- **PROMPT**: Would you write out the entries again, exactly as they are, but without images?

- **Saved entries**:
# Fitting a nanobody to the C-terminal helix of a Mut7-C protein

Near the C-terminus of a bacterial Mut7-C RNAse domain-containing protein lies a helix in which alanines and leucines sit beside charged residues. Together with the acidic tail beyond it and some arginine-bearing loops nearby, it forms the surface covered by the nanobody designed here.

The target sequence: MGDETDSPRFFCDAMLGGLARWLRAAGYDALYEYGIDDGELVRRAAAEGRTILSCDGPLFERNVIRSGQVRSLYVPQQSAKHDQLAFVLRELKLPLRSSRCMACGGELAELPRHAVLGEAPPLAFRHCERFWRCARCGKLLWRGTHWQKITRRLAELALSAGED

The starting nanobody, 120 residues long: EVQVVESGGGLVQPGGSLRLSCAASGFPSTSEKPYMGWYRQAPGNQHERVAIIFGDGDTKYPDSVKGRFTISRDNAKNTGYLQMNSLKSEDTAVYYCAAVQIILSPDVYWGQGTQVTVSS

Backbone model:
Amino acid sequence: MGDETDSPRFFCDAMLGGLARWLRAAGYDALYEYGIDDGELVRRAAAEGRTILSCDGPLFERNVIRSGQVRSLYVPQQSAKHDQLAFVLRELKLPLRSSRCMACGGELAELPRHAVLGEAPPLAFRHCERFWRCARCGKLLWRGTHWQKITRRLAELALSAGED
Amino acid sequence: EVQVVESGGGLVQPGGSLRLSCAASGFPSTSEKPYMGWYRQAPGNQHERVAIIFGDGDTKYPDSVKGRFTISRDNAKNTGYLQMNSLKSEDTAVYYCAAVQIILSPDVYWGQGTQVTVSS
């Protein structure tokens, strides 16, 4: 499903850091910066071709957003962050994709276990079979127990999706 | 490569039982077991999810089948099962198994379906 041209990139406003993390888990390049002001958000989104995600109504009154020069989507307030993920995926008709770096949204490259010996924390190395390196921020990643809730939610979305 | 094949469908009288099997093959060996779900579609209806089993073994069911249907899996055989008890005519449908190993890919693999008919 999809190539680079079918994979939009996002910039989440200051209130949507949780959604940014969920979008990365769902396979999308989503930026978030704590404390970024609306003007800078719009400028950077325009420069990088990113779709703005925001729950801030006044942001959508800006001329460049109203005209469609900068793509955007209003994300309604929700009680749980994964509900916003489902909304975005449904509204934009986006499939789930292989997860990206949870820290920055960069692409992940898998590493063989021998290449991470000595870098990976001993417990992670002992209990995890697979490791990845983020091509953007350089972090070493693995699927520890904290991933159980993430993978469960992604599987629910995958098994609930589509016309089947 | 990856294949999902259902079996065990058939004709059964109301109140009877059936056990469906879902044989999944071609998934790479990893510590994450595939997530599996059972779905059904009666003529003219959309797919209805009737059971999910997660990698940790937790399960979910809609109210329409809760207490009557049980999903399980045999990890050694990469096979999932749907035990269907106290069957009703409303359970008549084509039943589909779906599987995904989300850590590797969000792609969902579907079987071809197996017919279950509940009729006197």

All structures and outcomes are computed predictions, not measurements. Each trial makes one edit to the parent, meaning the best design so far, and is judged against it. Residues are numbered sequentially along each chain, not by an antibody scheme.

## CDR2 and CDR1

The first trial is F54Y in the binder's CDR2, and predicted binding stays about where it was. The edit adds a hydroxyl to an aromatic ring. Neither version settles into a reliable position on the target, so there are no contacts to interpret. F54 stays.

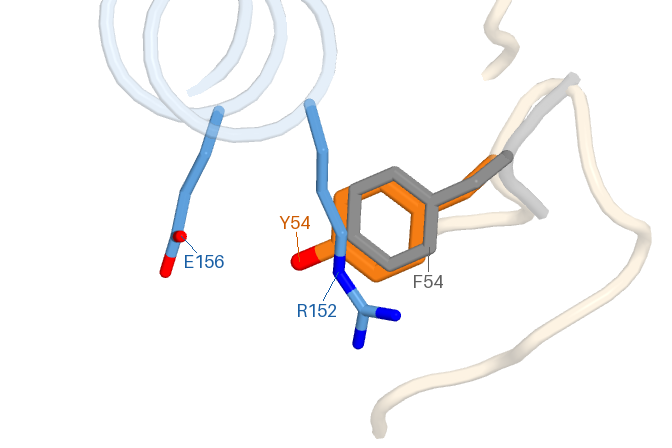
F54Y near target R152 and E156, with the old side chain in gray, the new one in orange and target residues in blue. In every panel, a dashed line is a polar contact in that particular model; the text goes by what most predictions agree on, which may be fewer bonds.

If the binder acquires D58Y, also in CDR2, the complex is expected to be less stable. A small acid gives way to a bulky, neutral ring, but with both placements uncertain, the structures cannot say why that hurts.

- **RESULT OF THE TASK**:
# Fitting a nanobody to the C-terminal helix of a Mut7-C protein

Near the C-terminus of a bacterial Mut7-C RNAse domain-containing protein lies a helix in which alanines and leucines sit beside charged residues. Together with the acidic tail beyond it and some arginine-bearing loops nearby, it forms the surface covered by the nanobody designed here.

The target sequence: MGDETDSPRFFCDAMLGGLARWLRAAGYDALYEYGIDDGELVRRAAAEGRTILSCDGPLFERNVIRSGQVRSLYVPQQSAKHDQLAFVLRELKLPLRSSRCMACGGELAELPRHAVLGEAPPLAFRHCERFWRCARCGKLLWRGTHWQKITRRLAELALSAGED

The starting nanobody, 120 residues long: EVQVVESGGGLVQPGGSLRLSCAASGFPSTSEKPYMGWYRQAPGNQHERVAIIFGDGDTKYPDSVKGRFTISRDNAKNTGYLQMNSLKSEDTAVYYCAAVQIILSPDVYWGQGTQVTVSS

Backbone model:
Amino acid sequence: MGDETDSPRFFCDAMLGGLARWLRAAGYDALYEYGIDDGELVRRAAAEGRTILSCDGPLFERNVIRSGQVRSLYVPQQSAKHDQLAFVLRELKLPLRSSRCMACGGELAELPRHAVLGEAPPLAFRHCERFWRCARCGKLLWRGTHWQKITRRLAELALSAGED
Amino acid sequence: EVQVVESGGGLVQPGGSLRLSCAASGFPSTSEKPYMGWYRQAPGNQHERVAIIFGDGDTKYPDSVKGRFTISRDNAKNTGYLQMNSLKSEDTAVYYCAAVQIILSPDVYWGQGTQVTVSS
């Protein structure tokens, strides 16, 4: 499903850091910066071709957003962050994709276990079979127990999706 | 490569039982077991999810089948099962198994379906 041209990139406003993390888990390049002001958000989104995600109504009154020069989507307030993920995926008709770096949204490259010996924390190395390196921020990643809730939610979305 | 094949469908009288099997093959060996779900579609209806089993073994069911249907899996055989008890005519449908190993890919693999008919 999809190539680079079918994979939009996002910039989440200051209130949507949780959604940014969920979008990365769902396979999308989503930026978030704590404390970024609306003007800078719009400028950077325009420069990088990113779709703005925001729950801030006044942001959508800006001329460049109203005209469609900068793509955007209003994300309604929700009680749980994964509900916003489902909304975005449904509204934009986006499939789930292989997860990206949870820290920055960069692409992940898998590493063989021998290449991470000595870098990976001993417990992670002992209990995890697979490791990845983020091509953007350089972090070493693995699927520890904290991933159980993430993978469960992604599987629910995958098994609930589509016309089947 | 990856294949999902259902079996065990058939004709059964109301109140009877059936056990469906879902044989999944071609998934790479990893510590994450595939997530599996059972779905059904009666003529003219959309797919209805009737059971999910997660990698940790937790399960979910809609109210329409809760207490009557049980999903399980045999990890050694990469096979999932749907035990269907106290069957009703409303359970008549084509039943589909779906599987995904989300850590590797969000792609969902579907079987071809197996017919279950509940009729006197």

All structures and outcomes are computed predictions, not measurements. Each trial makes one edit to the parent, meaning the best design so far, and is judged against it. Residues are numbered sequentially along each chain, not by an antibody scheme.

## CDR2 and CDR1

The first trial is F54Y in the binder's CDR2, and predicted binding stays about where it was. The edit adds a hydroxyl to an aromatic ring. Neither version settles into a reliable position on the target, so there are no contacts to interpret. F54 stays.

F54Y near target R152 and E156, with the old side chain in gray, the new one in orange and target residues in blue. In every panel, a dashed line is a polar contact in that particular model; the text goes by what most predictions agree on, which may be fewer bonds.

If the binder acquires D58Y, also in CDR2, the complex is expected to be less stable. A small acid gives way to a bulky, neutral ring, but with both placements uncertain, the structures cannot say why that hurts.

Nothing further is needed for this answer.